▶ _Action item_
Only the number is needed: count the lines below that hold the string "aminopeptidase".

▶ _Stored records_
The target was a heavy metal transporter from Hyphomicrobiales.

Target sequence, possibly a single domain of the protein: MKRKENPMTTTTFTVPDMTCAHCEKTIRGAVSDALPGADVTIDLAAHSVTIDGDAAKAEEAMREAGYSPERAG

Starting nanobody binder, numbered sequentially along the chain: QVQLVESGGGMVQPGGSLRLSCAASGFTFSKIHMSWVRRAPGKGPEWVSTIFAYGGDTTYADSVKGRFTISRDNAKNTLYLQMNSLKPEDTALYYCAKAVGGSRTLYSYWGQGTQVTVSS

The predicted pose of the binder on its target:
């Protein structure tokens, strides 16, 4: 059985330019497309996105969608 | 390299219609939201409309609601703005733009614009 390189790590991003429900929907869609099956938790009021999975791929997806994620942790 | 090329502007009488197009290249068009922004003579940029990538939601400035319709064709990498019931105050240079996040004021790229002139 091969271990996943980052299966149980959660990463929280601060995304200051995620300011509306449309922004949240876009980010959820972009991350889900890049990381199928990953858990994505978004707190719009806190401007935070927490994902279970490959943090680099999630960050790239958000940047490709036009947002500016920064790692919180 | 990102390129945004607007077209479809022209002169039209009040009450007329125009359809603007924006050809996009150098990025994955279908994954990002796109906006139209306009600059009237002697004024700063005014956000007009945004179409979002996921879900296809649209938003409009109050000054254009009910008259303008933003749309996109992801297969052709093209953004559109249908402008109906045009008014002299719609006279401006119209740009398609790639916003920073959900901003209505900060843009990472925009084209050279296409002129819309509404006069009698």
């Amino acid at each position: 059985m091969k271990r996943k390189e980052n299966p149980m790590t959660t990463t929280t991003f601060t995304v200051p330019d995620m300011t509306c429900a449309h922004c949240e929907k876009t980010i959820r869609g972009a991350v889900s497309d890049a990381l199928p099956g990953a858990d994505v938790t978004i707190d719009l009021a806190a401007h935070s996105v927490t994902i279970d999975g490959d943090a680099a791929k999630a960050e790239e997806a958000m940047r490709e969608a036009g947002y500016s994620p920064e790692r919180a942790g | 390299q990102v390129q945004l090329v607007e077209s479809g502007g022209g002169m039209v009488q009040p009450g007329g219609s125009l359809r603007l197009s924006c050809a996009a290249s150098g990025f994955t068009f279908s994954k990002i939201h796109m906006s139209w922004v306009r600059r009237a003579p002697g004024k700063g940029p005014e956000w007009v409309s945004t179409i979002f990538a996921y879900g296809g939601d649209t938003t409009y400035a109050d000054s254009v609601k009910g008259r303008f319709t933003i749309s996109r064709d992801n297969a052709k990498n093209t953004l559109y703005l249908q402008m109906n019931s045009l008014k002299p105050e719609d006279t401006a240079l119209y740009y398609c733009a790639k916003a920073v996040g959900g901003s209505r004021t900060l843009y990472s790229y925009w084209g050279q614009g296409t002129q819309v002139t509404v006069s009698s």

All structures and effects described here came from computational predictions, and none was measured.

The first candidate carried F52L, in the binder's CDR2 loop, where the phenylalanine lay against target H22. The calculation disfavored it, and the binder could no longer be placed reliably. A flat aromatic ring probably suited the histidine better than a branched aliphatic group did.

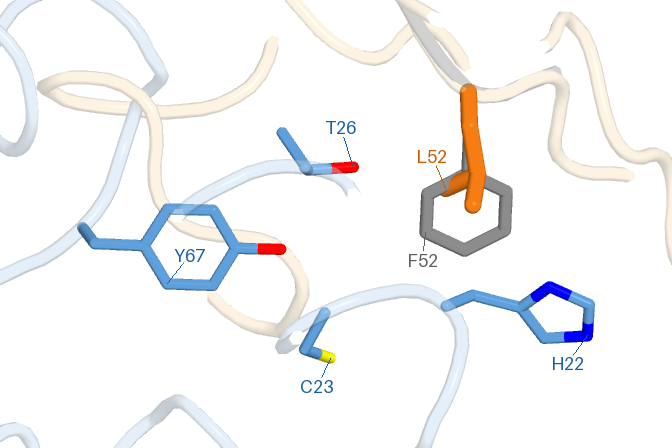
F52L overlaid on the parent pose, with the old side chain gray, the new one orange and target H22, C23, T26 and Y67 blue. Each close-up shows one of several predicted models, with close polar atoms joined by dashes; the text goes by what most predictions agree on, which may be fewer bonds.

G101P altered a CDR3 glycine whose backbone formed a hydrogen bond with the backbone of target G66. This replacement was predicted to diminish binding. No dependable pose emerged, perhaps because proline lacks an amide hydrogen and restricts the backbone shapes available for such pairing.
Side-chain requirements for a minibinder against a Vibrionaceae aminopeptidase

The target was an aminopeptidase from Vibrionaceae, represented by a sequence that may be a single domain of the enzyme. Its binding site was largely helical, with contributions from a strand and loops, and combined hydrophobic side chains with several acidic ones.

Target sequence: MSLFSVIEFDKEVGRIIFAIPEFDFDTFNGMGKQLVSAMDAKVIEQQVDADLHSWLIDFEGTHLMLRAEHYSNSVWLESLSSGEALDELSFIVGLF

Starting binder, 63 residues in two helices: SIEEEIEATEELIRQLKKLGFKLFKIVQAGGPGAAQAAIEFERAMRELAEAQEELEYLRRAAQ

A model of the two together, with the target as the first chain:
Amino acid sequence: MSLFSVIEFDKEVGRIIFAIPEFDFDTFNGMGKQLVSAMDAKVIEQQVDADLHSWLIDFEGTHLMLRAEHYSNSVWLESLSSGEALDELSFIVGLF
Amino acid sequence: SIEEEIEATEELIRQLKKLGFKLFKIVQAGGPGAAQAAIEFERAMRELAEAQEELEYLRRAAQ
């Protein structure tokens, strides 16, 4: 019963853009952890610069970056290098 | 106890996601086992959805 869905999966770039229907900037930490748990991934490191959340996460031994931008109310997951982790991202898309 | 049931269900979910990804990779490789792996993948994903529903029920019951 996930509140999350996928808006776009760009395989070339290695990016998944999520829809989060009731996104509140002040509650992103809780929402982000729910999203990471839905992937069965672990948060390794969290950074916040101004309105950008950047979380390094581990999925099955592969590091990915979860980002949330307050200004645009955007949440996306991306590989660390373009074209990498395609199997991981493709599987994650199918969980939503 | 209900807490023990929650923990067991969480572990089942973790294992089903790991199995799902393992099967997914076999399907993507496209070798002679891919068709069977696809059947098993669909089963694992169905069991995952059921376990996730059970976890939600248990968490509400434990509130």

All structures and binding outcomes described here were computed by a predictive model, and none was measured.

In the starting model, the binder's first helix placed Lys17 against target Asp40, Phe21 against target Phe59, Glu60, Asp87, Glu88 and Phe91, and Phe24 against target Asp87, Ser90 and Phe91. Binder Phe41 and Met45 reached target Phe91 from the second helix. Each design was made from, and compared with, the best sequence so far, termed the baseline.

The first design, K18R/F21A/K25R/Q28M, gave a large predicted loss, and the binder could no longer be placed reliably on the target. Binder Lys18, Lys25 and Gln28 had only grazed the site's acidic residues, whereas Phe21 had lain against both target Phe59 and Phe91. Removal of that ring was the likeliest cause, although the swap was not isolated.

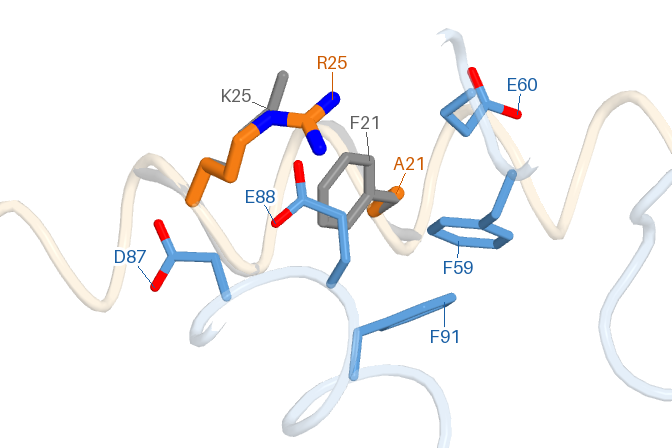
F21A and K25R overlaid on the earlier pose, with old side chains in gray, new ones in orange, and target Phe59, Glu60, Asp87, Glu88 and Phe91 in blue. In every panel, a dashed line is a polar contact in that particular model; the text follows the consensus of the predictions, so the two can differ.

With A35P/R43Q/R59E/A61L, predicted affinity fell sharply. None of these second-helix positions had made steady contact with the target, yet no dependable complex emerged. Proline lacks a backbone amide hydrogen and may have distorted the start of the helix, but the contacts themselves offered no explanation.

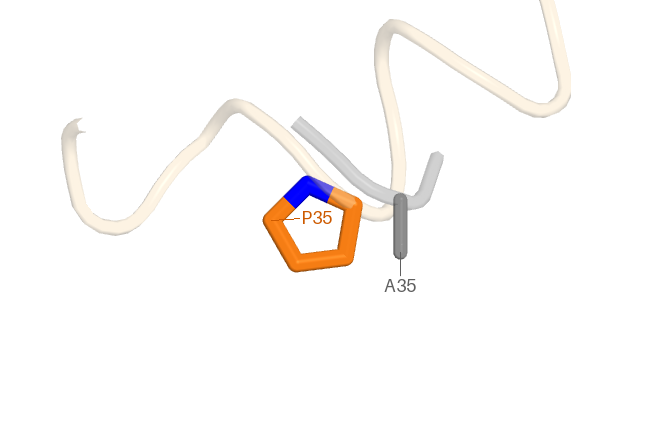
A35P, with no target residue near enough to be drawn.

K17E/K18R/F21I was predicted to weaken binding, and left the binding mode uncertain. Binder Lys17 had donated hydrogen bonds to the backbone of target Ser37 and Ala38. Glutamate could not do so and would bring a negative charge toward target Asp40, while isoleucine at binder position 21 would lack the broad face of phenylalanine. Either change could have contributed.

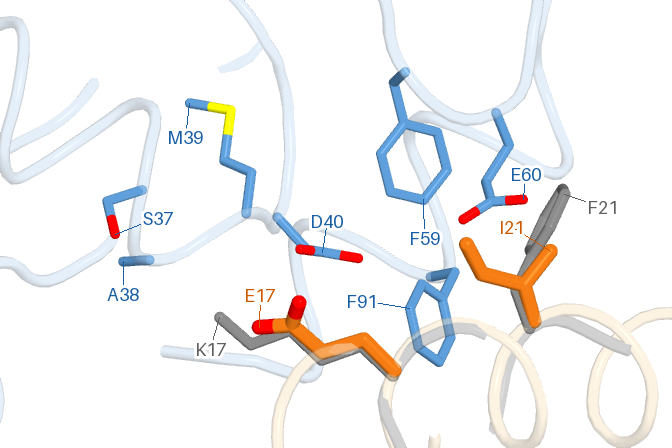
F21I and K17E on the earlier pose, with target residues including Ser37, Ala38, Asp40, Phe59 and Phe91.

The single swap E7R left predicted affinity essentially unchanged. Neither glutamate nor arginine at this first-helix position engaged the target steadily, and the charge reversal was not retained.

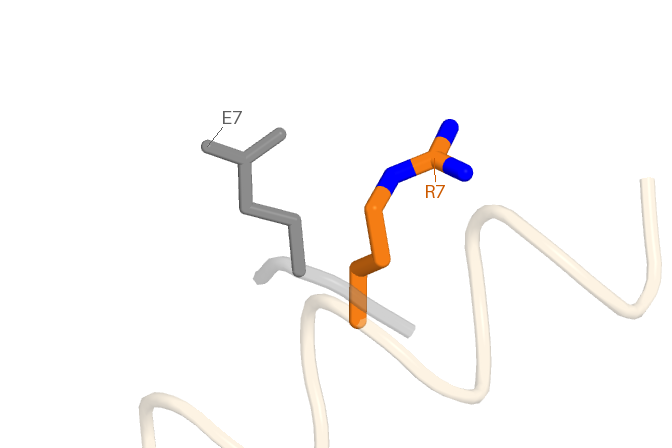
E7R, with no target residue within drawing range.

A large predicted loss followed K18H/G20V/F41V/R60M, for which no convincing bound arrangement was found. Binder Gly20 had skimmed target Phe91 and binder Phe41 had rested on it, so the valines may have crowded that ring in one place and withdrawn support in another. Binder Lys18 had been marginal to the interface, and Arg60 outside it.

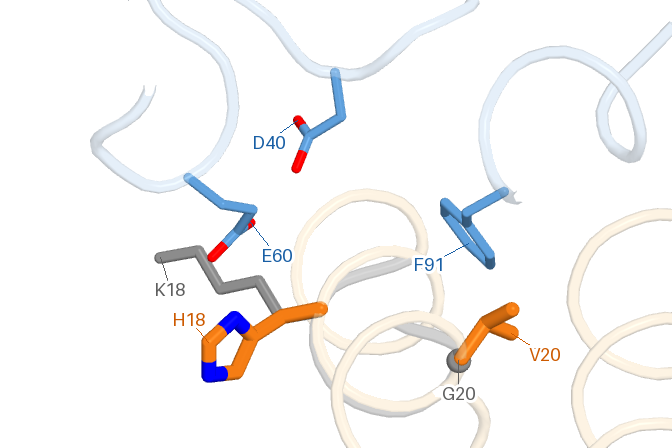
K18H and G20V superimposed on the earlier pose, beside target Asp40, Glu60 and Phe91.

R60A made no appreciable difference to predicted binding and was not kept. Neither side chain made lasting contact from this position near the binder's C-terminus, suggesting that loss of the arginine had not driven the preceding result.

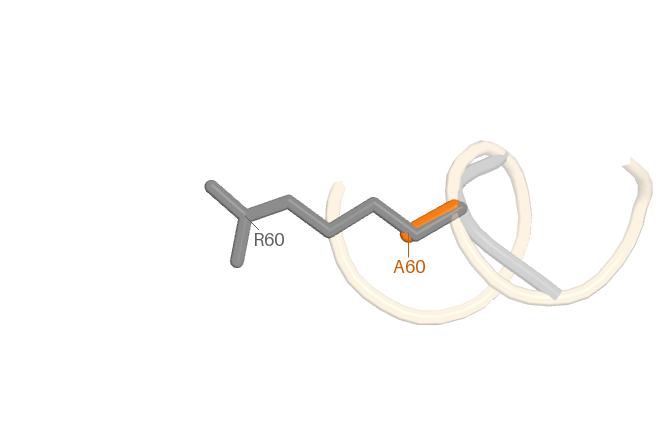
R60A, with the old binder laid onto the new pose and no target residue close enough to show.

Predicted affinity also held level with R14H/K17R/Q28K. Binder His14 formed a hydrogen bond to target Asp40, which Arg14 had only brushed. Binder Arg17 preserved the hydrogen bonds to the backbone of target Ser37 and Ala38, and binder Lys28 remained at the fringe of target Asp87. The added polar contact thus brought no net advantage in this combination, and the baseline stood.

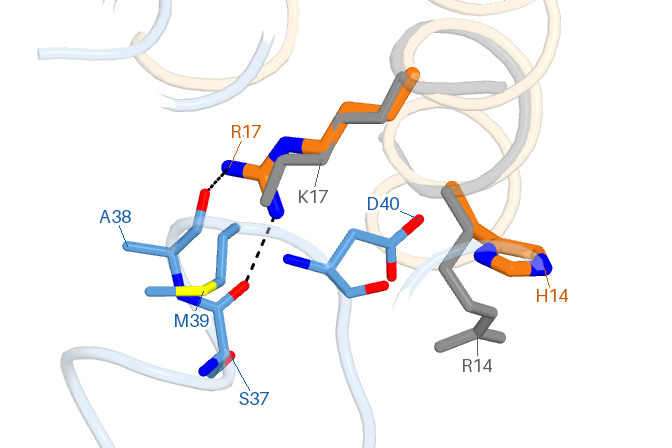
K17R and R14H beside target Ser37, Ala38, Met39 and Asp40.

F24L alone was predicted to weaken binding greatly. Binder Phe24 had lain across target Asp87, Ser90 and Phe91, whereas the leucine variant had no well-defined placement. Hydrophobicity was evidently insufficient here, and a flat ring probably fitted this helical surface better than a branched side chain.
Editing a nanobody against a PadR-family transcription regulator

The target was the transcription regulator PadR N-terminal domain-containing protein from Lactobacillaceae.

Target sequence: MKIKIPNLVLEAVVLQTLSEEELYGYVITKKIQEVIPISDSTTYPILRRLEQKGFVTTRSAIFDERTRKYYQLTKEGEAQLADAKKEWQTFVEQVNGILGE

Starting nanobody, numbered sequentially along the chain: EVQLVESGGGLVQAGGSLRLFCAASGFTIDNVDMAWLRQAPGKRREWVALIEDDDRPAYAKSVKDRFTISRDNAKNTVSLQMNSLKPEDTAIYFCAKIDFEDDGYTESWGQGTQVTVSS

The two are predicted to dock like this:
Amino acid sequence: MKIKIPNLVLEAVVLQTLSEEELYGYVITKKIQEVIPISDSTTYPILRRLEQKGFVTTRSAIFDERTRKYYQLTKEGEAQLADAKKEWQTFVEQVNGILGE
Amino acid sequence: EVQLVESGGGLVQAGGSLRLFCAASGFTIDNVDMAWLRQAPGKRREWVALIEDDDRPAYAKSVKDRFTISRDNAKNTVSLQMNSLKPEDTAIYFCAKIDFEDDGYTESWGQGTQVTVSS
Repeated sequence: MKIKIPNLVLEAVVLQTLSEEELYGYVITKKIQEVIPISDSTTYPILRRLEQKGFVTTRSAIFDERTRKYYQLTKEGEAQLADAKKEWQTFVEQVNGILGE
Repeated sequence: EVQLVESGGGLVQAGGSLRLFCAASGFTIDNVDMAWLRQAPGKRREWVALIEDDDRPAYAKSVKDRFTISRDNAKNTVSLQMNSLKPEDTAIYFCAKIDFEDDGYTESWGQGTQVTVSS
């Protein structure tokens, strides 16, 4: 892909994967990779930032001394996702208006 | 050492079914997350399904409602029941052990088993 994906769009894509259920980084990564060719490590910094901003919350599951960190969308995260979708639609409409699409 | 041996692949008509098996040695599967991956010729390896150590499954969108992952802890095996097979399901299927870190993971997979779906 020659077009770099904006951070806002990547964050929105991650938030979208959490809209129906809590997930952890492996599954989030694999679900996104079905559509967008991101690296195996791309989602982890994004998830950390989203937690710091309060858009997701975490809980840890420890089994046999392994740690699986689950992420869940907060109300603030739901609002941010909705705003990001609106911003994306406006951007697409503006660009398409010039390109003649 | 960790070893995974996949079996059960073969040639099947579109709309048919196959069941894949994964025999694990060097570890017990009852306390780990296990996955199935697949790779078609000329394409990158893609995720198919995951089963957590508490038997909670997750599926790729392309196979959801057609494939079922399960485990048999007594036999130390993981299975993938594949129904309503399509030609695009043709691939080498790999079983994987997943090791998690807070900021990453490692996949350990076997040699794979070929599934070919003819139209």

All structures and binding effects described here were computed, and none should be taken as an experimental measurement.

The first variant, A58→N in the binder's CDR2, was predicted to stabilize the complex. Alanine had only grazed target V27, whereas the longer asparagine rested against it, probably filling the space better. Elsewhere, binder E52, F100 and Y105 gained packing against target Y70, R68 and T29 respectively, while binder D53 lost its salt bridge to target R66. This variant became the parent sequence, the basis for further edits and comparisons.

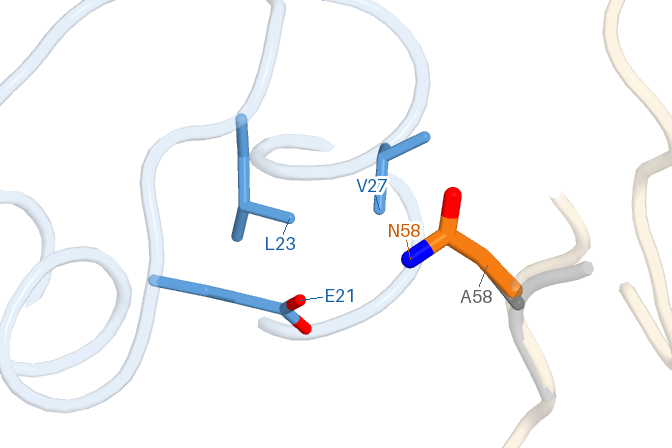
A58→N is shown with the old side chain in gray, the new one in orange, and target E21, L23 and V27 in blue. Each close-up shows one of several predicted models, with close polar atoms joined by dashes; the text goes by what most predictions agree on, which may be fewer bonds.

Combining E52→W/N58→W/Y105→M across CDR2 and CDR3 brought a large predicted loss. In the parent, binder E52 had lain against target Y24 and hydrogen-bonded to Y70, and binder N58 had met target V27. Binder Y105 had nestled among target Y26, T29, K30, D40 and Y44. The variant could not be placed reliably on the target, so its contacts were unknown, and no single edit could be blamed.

▶ _Response to the task_
2